=== AVAILABLE DATA ===

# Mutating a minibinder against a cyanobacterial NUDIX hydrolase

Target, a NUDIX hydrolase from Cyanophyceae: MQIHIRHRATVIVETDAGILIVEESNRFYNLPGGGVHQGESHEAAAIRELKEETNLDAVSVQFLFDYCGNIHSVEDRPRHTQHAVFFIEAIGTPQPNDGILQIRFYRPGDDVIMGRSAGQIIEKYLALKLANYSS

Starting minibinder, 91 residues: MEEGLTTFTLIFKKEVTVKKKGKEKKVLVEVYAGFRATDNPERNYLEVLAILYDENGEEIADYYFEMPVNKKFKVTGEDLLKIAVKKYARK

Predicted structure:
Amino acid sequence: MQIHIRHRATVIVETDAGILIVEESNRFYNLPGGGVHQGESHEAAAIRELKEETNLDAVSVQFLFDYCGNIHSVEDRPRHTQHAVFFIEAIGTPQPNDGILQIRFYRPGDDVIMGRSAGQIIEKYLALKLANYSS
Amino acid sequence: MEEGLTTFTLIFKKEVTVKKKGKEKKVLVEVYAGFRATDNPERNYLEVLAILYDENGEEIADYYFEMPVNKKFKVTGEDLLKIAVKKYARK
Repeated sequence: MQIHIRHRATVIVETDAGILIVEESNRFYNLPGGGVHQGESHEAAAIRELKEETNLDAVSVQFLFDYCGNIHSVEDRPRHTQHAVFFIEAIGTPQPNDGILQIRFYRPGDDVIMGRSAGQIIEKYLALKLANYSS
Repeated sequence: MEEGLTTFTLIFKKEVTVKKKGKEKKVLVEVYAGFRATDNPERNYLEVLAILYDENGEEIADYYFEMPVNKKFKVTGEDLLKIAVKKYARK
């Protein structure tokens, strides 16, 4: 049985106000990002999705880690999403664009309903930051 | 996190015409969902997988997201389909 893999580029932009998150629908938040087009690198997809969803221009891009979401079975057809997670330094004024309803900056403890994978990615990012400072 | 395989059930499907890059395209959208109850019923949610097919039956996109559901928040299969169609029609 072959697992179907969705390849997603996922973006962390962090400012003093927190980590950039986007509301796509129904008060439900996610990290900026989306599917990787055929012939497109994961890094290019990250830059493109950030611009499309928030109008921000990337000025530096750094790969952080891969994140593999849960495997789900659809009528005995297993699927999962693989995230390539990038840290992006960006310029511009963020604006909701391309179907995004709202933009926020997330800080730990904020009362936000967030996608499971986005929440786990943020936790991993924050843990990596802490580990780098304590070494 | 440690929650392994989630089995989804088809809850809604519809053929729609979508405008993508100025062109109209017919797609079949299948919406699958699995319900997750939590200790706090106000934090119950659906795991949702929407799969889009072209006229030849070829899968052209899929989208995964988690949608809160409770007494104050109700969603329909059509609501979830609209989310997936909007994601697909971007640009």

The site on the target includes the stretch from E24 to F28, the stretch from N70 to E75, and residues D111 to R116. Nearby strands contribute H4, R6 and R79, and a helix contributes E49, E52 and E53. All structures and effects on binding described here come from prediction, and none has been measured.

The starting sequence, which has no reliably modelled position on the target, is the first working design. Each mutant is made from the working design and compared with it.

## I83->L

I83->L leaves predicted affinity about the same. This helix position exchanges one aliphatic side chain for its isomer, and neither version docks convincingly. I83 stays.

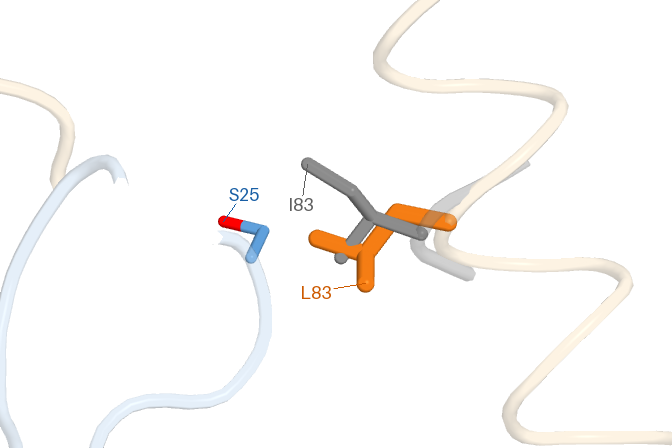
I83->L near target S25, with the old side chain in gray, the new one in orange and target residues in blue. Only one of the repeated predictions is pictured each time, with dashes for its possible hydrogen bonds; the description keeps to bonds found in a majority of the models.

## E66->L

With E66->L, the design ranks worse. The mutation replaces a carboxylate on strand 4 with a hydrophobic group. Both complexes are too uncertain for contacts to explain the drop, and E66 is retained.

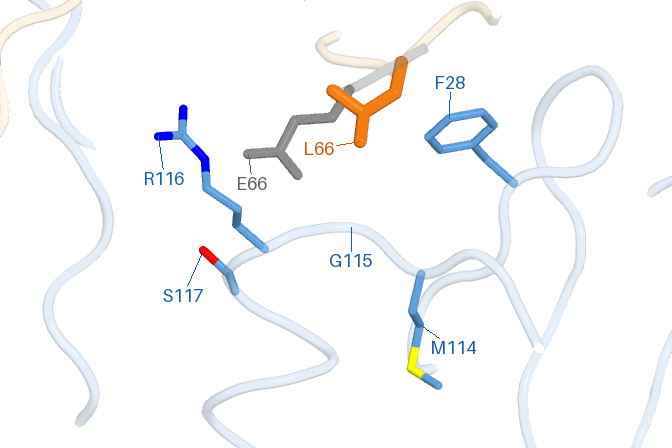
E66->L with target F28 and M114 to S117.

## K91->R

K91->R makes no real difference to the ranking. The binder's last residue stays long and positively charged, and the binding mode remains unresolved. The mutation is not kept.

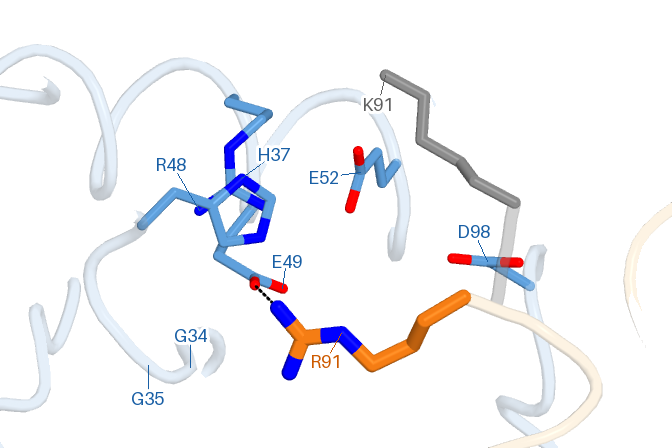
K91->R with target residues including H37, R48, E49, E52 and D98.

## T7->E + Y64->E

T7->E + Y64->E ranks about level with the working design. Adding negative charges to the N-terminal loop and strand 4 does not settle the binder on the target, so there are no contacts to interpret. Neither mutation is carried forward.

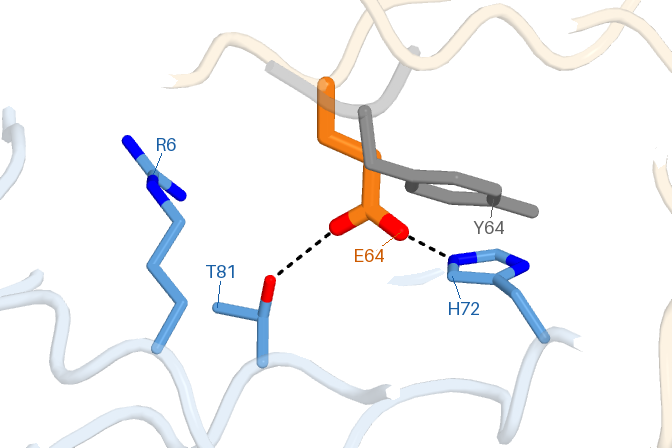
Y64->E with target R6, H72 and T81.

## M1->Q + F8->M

===

* TASK TO CARRY OUT *
Each line of the entries that contains the word "Amino" should be listed.

* ANSWER BOX *
Amino acid sequence: MQIHIRHRATVIVETDAGILIVEESNRFYNLPGGGVHQGESHEAAAIRELKEETNLDAVSVQFLFDYCGNIHSVEDRPRHTQHAVFFIEAIGTPQPNDGILQIRFYRPGDDVIMGRSAGQIIEKYLALKLANYSS
Amino acid sequence: MEEGLTTFTLIFKKEVTVKKKGKEKKVLVEVYAGFRATDNPERNYLEVLAILYDENGEEIADYYFEMPVNKKFKVTGEDLLKIAVKKYARK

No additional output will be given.